_Directions_
From the line with "User: And R55->Y/Y57->F?" to the line with "User: How about", retype each line exactly as it stands in the records below, but skip the pictures.

***** Provided data

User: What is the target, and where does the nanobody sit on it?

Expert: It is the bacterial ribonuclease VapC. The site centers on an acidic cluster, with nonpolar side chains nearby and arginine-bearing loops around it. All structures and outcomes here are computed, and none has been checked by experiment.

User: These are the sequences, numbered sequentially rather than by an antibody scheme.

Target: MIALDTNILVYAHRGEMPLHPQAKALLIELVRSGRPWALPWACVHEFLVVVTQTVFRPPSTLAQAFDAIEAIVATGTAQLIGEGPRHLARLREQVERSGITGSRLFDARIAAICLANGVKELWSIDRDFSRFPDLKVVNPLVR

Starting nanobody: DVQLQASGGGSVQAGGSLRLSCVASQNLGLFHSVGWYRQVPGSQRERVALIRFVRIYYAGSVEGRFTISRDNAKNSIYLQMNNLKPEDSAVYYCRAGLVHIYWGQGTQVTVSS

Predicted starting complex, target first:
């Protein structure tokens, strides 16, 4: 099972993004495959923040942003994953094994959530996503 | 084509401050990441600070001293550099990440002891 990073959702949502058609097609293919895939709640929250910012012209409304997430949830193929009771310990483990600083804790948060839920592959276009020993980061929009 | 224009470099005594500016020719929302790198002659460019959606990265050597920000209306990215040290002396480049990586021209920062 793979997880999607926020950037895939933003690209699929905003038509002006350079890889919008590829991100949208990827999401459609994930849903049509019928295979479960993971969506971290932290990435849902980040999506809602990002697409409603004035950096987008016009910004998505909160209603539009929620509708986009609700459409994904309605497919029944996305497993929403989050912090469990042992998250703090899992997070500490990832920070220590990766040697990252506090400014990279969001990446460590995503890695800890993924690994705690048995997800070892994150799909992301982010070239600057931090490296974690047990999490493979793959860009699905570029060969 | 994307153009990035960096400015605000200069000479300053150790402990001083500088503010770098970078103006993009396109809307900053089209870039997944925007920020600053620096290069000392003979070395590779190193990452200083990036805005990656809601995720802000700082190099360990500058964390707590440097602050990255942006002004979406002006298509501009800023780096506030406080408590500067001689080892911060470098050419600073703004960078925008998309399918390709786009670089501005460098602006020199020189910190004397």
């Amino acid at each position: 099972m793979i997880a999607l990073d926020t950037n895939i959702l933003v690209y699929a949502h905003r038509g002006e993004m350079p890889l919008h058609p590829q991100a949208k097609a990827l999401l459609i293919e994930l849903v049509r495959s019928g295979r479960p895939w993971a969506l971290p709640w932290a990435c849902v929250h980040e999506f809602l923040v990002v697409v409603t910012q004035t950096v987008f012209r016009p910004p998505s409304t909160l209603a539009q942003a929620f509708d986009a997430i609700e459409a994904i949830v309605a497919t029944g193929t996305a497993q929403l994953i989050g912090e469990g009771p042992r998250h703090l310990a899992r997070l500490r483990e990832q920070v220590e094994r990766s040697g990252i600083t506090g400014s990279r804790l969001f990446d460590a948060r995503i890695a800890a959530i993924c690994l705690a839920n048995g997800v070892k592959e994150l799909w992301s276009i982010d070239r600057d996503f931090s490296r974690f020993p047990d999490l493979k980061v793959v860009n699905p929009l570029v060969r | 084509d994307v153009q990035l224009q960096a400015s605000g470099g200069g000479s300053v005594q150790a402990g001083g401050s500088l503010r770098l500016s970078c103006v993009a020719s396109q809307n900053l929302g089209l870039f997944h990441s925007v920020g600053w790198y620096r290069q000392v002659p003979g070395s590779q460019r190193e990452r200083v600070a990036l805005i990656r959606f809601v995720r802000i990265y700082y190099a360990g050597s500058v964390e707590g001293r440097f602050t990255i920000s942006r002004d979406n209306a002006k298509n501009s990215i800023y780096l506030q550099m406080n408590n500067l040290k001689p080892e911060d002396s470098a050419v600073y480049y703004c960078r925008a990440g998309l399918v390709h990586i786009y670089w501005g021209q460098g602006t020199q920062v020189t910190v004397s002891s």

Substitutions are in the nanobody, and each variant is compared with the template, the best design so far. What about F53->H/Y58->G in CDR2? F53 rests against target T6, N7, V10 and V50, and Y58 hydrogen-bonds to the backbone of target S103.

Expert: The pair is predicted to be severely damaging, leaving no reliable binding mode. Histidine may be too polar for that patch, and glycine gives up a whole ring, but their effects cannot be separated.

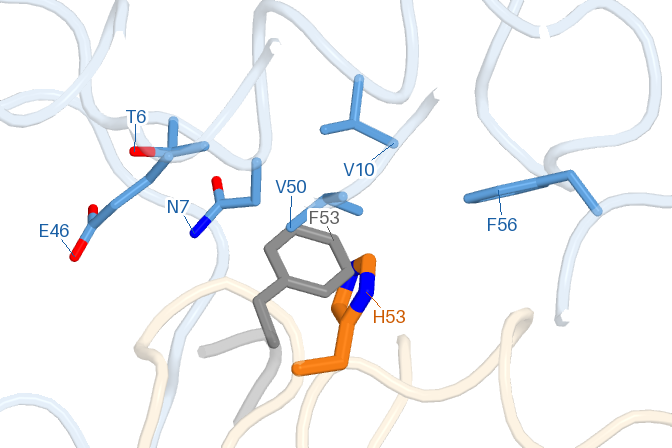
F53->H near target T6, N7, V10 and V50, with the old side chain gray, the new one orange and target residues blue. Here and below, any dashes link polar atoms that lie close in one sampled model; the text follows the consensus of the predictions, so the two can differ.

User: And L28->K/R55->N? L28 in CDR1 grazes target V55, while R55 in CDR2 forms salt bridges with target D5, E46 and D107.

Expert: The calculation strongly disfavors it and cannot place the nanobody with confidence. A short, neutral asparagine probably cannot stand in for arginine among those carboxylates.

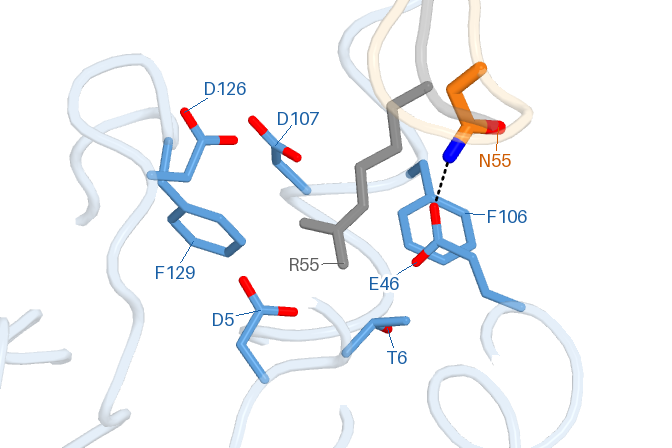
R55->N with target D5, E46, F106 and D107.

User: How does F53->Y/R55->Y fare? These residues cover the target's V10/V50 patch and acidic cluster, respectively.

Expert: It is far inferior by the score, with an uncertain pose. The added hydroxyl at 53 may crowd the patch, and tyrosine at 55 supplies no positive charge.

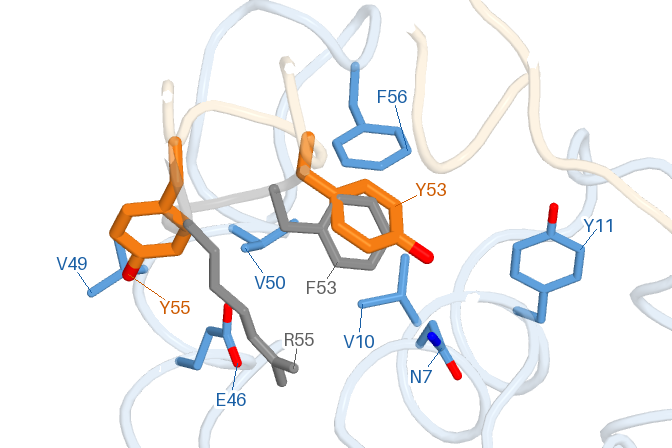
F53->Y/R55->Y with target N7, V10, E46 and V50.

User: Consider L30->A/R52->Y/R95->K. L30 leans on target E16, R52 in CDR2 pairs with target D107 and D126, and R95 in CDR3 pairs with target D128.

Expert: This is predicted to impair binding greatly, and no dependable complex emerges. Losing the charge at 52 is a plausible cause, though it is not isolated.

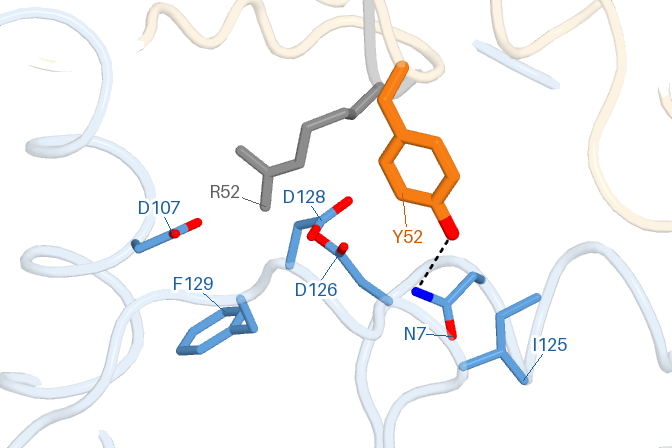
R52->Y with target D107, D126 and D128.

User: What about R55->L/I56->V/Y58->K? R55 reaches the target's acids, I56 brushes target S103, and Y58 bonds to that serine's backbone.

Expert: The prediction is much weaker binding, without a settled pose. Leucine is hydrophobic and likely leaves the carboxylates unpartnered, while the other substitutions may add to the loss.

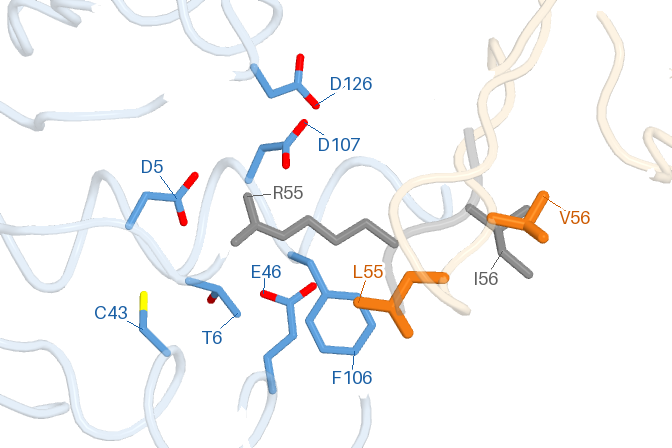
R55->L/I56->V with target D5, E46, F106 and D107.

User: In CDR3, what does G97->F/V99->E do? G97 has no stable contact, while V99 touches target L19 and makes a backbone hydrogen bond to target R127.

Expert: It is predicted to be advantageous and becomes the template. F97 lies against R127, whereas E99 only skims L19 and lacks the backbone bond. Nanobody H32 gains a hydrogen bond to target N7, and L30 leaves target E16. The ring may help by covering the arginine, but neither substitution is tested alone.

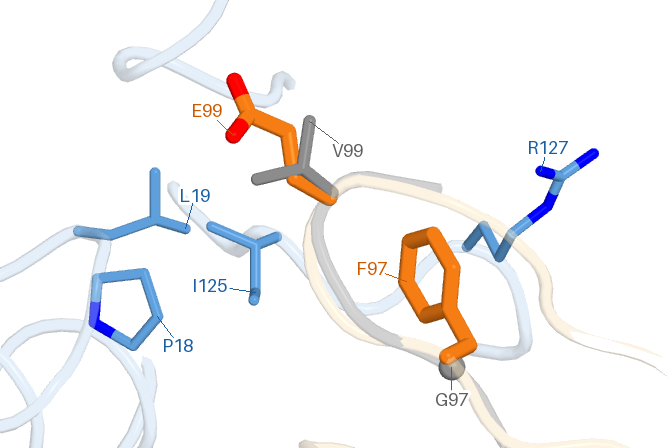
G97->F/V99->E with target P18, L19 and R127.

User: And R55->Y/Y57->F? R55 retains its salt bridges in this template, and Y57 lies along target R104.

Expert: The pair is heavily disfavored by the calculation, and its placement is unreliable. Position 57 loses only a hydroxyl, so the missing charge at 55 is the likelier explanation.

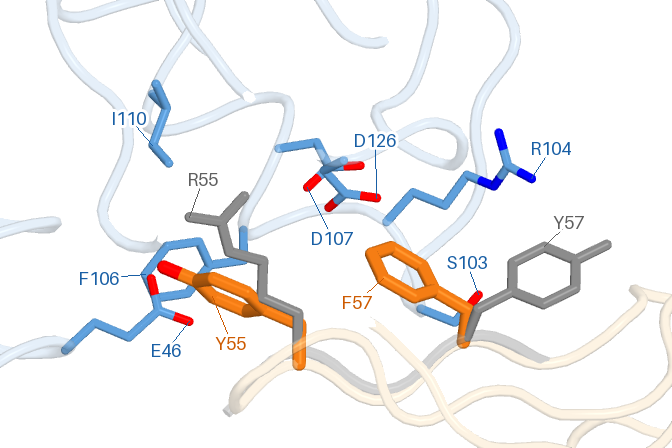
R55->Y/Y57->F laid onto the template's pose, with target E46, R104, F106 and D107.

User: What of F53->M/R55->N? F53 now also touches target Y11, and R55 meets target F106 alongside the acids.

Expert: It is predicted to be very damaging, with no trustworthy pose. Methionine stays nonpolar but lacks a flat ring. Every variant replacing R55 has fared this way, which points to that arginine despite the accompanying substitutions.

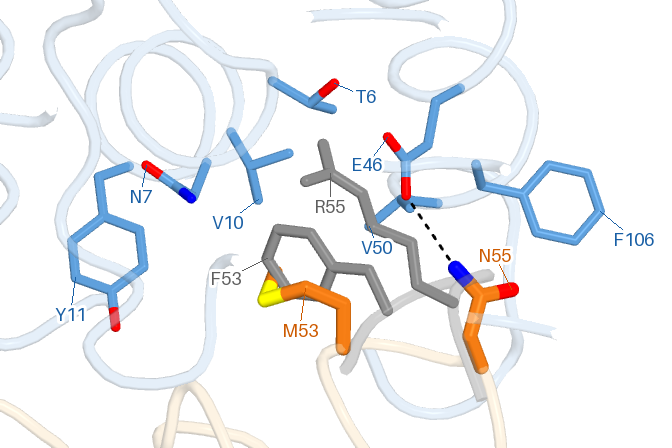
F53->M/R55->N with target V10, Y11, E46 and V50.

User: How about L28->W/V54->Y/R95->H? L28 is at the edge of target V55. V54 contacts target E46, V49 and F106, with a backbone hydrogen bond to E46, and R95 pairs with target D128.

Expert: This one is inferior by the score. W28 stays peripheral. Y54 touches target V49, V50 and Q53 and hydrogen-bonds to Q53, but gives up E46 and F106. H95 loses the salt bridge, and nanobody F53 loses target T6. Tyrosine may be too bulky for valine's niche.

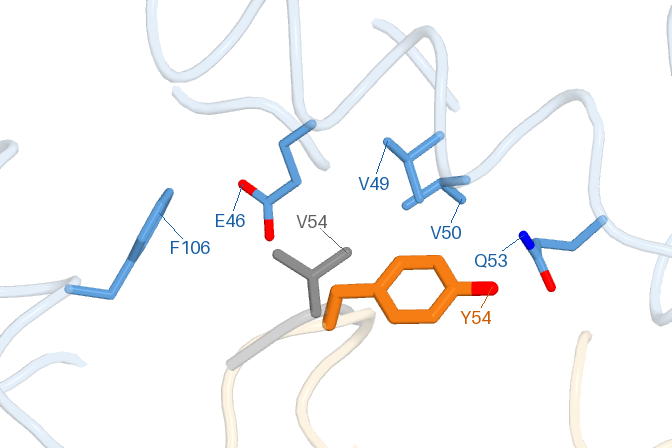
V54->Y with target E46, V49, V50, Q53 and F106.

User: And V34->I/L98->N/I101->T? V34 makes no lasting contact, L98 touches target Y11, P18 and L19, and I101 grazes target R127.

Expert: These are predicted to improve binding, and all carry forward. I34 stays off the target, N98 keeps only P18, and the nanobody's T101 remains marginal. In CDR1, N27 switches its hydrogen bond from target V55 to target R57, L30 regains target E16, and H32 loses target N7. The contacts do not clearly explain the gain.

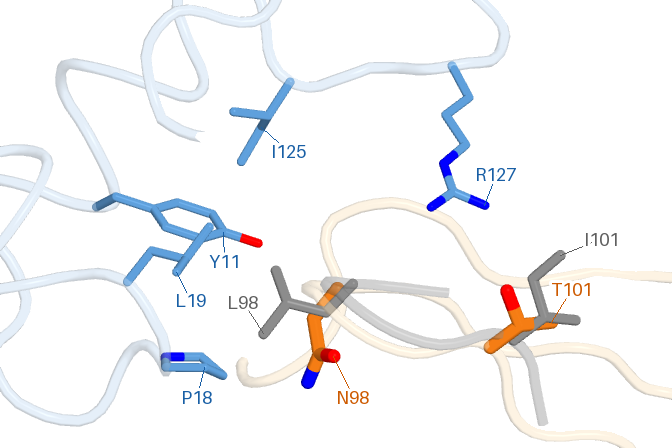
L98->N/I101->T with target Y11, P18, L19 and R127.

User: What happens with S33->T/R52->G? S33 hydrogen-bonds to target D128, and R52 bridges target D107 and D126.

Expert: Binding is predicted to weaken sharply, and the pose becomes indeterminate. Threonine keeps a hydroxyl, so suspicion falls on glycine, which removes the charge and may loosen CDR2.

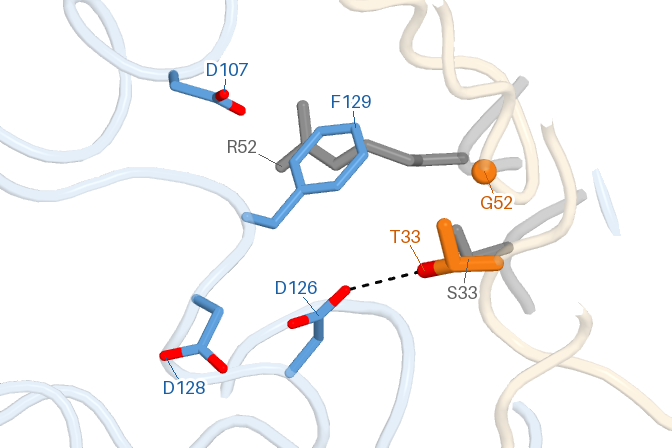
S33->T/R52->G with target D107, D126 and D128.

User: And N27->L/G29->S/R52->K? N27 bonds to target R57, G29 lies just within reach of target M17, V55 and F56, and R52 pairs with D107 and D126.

**********

_Exercise output_
User: And R55->Y/Y57->F? R55 retains its salt bridges in this template, and Y57 lies along target R104.

Expert: The pair is heavily disfavored by the calculation, and its placement is unreliable. Position 57 loses only a hydroxyl, so the missing charge at 55 is the likelier explanation.

R55->Y/Y57->F laid onto the template's pose, with target E46, R104, F106 and D107.

User: What of F53->M/R55->N? F53 now also touches target Y11, and R55 meets target F106 alongside the acids.

Expert: It is predicted to be very damaging, with no trustworthy pose. Methionine stays nonpolar but lacks a flat ring. Every variant replacing R55 has fared this way, which points to that arginine despite the accompanying substitutions.

F53->M/R55->N with target V10, Y11, E46 and V50.

User: How about L28->W/V54->Y/R95->H? L28 is at the edge of target V55. V54 contacts target E46, V49 and F106, with a backbone hydrogen bond to E46, and R95 pairs with target D128.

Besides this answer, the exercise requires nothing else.